Foto: Istimewa |
SOFIFI- Pemerintah Provinsi (Pemprov) Maluku Utara (Malut) mendapat penghargaan pengelolaan Dana Alokasi Khusus (DAK) Fisik Tahun Anggaran 2021 dari Kantor Perbendaharaan Negara (KPN) Ternate.
Penghargaan di terima
Pemprov Malut sebagai pengelolaan DAK Fisik terbaik 2021 meliputi realisasi
kontrak senilai Rp. 343 miliar (343.604.546.759), realisasi penyaluran senilai
Rp.343 miliar (343.408.046.715). Sementara
realisasi DAK berdasarkan Surat Perintah Pencairan Dana (SP2D) senilai Rp323
miliar (323.017.488.217).
"Allahmdulilah, tahun
2021 meraih penghargaan peringkat satu
sebagai Pemda dengan nilai kinerja DAK Fisik terbaik tahun anggaran 2021 dari
KPN Ternate,” tutur Kepala Badan Pengelolaan Keuangan dan Aset Daerah (BPKAD)

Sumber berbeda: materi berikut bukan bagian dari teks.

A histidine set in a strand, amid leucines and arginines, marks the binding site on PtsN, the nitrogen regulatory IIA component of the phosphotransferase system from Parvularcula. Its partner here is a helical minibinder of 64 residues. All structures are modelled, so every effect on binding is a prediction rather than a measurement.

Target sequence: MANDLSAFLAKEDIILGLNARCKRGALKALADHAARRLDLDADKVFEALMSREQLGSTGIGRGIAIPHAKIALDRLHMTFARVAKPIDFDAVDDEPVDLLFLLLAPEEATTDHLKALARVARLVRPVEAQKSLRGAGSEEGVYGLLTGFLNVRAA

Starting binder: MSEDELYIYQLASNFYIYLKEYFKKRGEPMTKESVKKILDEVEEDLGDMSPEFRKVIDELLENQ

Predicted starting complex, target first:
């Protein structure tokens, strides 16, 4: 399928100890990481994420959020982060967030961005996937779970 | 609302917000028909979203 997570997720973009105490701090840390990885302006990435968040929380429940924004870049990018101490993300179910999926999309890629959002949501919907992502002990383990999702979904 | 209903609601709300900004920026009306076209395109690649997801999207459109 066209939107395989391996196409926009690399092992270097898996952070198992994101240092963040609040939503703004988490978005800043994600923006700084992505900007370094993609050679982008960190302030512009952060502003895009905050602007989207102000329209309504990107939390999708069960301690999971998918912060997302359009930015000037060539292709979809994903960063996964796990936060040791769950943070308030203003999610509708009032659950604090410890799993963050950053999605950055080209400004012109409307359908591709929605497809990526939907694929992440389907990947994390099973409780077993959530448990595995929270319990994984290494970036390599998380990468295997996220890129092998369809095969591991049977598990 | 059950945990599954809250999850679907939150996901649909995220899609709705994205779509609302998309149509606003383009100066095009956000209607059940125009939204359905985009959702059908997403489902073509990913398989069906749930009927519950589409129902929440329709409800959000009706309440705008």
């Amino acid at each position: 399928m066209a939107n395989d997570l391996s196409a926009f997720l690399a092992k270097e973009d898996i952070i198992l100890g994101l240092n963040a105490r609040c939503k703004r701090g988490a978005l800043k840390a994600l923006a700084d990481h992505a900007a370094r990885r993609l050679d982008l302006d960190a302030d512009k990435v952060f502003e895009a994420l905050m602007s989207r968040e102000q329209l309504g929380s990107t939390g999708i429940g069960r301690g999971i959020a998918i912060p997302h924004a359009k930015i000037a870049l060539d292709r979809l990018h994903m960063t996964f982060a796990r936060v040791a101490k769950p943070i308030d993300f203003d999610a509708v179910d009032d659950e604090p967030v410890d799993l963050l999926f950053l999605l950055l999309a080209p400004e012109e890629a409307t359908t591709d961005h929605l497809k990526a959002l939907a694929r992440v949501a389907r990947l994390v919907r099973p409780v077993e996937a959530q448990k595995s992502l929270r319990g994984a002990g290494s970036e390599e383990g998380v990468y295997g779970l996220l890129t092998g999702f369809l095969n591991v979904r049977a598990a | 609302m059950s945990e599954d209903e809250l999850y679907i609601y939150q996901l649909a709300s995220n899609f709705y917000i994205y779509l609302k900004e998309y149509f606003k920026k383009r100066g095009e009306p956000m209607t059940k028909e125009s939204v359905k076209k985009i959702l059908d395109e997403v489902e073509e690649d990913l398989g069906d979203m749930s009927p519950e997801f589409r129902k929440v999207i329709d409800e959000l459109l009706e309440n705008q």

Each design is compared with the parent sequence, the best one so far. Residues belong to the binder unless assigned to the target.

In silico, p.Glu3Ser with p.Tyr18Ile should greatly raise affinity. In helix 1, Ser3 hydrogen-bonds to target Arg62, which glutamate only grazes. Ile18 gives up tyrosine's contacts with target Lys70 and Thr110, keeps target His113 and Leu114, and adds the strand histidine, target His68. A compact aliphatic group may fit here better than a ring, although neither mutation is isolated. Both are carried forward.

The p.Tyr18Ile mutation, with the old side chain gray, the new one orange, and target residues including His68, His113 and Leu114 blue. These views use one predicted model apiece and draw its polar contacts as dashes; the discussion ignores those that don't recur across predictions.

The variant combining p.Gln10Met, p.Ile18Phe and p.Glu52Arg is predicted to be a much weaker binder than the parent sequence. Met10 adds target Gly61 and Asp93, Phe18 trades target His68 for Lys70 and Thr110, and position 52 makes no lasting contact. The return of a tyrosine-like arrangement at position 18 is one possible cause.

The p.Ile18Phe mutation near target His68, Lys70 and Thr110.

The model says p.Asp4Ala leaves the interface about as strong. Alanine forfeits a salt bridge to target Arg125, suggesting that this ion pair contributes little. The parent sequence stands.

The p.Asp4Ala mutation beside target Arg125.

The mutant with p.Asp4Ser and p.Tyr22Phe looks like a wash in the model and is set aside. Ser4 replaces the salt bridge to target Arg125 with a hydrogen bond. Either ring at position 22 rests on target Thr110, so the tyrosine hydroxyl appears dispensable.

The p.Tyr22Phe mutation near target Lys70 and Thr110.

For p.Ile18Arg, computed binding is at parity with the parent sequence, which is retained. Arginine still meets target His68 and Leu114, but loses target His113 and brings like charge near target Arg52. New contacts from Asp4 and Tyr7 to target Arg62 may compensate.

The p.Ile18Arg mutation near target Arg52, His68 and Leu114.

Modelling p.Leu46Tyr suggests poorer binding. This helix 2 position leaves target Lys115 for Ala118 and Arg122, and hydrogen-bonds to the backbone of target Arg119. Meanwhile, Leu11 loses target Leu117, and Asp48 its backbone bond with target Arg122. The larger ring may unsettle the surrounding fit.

Provinsi Maluku Utara, Ahmad Purbaya kepada media ini, Senin (21/03/2022).
Dia menjelaskan, ada dua
sumber kebijakan DAK Fisik Tahun 2021, yakni DAK Fisik reguler dan penugasan.

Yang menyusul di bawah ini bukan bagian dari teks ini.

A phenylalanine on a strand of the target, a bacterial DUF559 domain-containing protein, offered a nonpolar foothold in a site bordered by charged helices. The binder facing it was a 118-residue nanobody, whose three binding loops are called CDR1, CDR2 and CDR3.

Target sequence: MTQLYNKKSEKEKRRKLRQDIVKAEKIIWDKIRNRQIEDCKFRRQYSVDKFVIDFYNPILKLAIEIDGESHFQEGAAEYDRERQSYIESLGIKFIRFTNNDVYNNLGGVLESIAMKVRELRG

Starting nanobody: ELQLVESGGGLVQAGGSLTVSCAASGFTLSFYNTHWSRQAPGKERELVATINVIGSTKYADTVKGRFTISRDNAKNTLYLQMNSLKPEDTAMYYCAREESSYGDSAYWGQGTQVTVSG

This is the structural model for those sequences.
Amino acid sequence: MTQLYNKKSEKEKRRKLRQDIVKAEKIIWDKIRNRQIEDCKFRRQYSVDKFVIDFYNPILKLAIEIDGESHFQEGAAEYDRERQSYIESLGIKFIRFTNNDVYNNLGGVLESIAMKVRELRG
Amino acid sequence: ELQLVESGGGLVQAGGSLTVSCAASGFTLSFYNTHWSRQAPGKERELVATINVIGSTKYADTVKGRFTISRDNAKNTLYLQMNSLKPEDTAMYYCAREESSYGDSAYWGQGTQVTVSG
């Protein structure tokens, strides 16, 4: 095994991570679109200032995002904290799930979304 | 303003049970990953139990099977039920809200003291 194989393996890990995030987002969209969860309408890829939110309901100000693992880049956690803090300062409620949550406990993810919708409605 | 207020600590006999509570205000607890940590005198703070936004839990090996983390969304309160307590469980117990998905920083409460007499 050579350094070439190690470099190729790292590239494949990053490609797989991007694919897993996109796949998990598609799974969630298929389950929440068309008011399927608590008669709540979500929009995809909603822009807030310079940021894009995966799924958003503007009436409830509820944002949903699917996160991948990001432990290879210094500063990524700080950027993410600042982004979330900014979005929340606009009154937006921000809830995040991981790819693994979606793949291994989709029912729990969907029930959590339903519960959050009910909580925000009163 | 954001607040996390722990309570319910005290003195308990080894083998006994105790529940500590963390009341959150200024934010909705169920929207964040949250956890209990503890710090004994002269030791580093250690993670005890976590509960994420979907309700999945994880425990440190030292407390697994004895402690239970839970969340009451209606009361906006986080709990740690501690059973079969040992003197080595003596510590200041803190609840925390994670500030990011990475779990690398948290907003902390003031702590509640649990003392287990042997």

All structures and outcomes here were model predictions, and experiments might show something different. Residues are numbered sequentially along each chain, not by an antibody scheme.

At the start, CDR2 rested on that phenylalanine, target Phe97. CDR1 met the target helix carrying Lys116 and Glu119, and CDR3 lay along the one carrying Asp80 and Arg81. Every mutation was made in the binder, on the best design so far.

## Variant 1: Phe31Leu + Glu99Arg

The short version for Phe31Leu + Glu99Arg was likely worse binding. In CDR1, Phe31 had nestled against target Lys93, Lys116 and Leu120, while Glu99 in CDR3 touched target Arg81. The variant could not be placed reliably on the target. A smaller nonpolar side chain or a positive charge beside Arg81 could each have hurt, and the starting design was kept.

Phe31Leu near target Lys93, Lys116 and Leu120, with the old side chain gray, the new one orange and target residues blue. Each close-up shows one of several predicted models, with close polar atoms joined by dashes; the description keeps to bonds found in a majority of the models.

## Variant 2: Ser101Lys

Untuk DAK fisik reguler difokuskan pada pencapaian standar pelayanan minimal
dan pemenuhan kesenjangan layanan dasar pendidikan, kesehatan dan konektivitas.

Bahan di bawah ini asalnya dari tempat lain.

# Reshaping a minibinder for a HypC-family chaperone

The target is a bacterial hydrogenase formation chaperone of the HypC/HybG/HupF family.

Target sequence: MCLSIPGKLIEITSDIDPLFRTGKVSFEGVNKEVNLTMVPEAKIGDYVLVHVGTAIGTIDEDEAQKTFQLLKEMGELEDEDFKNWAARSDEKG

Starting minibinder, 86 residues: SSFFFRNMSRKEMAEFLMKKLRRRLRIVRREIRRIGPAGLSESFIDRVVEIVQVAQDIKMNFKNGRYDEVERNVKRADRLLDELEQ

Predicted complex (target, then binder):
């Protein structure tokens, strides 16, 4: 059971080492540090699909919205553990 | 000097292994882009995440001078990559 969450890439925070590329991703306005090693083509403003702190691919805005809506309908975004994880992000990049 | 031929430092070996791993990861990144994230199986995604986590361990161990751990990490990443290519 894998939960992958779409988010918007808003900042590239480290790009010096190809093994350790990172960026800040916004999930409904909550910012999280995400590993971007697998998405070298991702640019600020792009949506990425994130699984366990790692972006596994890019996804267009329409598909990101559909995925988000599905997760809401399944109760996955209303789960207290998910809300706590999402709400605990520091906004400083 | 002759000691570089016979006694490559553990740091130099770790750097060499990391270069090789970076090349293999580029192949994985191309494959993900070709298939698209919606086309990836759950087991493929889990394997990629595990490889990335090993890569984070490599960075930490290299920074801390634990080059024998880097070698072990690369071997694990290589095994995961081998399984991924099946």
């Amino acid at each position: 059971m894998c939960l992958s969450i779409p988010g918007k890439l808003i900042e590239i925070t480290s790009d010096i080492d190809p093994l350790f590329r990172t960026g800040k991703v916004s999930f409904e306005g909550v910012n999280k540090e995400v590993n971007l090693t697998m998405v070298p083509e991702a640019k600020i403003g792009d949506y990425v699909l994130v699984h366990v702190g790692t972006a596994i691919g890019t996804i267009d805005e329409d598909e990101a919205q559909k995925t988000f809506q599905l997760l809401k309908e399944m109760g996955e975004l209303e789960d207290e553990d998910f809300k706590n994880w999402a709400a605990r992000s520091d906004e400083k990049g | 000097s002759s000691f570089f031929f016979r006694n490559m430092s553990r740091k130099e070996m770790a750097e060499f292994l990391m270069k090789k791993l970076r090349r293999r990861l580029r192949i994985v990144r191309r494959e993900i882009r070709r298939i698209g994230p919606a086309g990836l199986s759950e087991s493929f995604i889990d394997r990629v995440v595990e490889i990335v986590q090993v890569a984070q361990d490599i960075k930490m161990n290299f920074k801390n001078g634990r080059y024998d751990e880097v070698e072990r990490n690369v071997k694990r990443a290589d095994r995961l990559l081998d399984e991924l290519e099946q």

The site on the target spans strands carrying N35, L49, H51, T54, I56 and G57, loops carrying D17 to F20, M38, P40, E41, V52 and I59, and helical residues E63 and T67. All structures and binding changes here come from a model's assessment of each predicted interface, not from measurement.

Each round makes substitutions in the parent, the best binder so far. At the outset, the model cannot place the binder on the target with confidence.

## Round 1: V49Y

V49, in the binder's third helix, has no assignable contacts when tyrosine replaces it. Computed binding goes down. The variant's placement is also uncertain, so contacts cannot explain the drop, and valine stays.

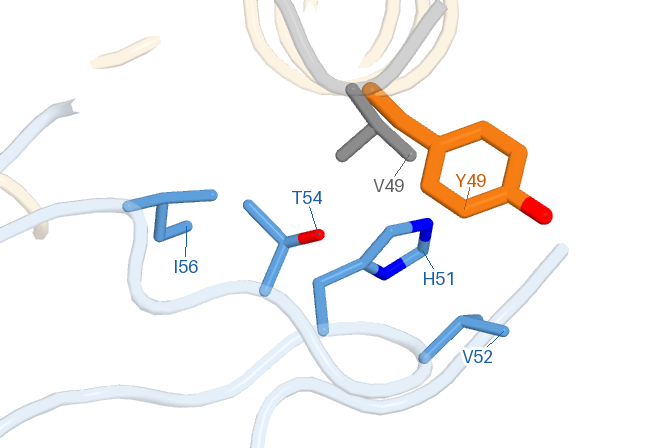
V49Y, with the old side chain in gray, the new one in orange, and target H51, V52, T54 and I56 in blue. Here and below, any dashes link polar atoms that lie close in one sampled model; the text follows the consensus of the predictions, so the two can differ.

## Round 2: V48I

Sementara DAK Fisik Penugasan
bersifat lintas sektor berdasarkan tema atau program yang mendukung pencapaian
sasaran major project dan prioritas
tertentu seperti, tema penurunan kematian ibu dan stunting, penanggulangan
kemiskinan, ketahanan pangan dan infrastruktur ekonomi berkelanjutan.
“ olehnya itu kita akan
terus berupaya memanfaatkan anggaran DAK, sehingga program-program pelayanan
dasar bisa teratasi dengan baik,” kata Ahmad Purbaya.
Dari realisasi penyaluran
sebesar Rp 343 miliar, kemudian realisasi SP2D Rp 323 miliar, karena di tahun
2021 ada kebijakan realokasi anggaran akibat pandemi Covid-19, tambahnya.
Mantan Kepala
Inspektorat Maluku Utara ini juga mengaku, ada tantangan dalam
pengelolaan DAK fisik, olehnya itu, adanya pelibatan Aparat Pengawas Internal
Pemerintah (APIP) untuk memastikan good governance dan keakuratan dalam laporan
penyerapan dana capaian ouput. Penyesuaian kodefikasi DAK fisik pada SIPD,
karena perlu penyesuaian nomenklatur dan perubahan APBD.
"Ada juga
keterlambatan proses di BPJB diantaranya, menunggu penetapan DPA atau revisi
DPA, keterlambatan penujukan pejabat pengadaan dan jenis barang yang akan
dibeli tidak muncul atau terlambat muncul dalam e-katalog. Selain itu,
keterlambatan pelaksanaan akibat pembatasan kegiatan karena pandemi Covid-19,”
tutupnya. (tim/red)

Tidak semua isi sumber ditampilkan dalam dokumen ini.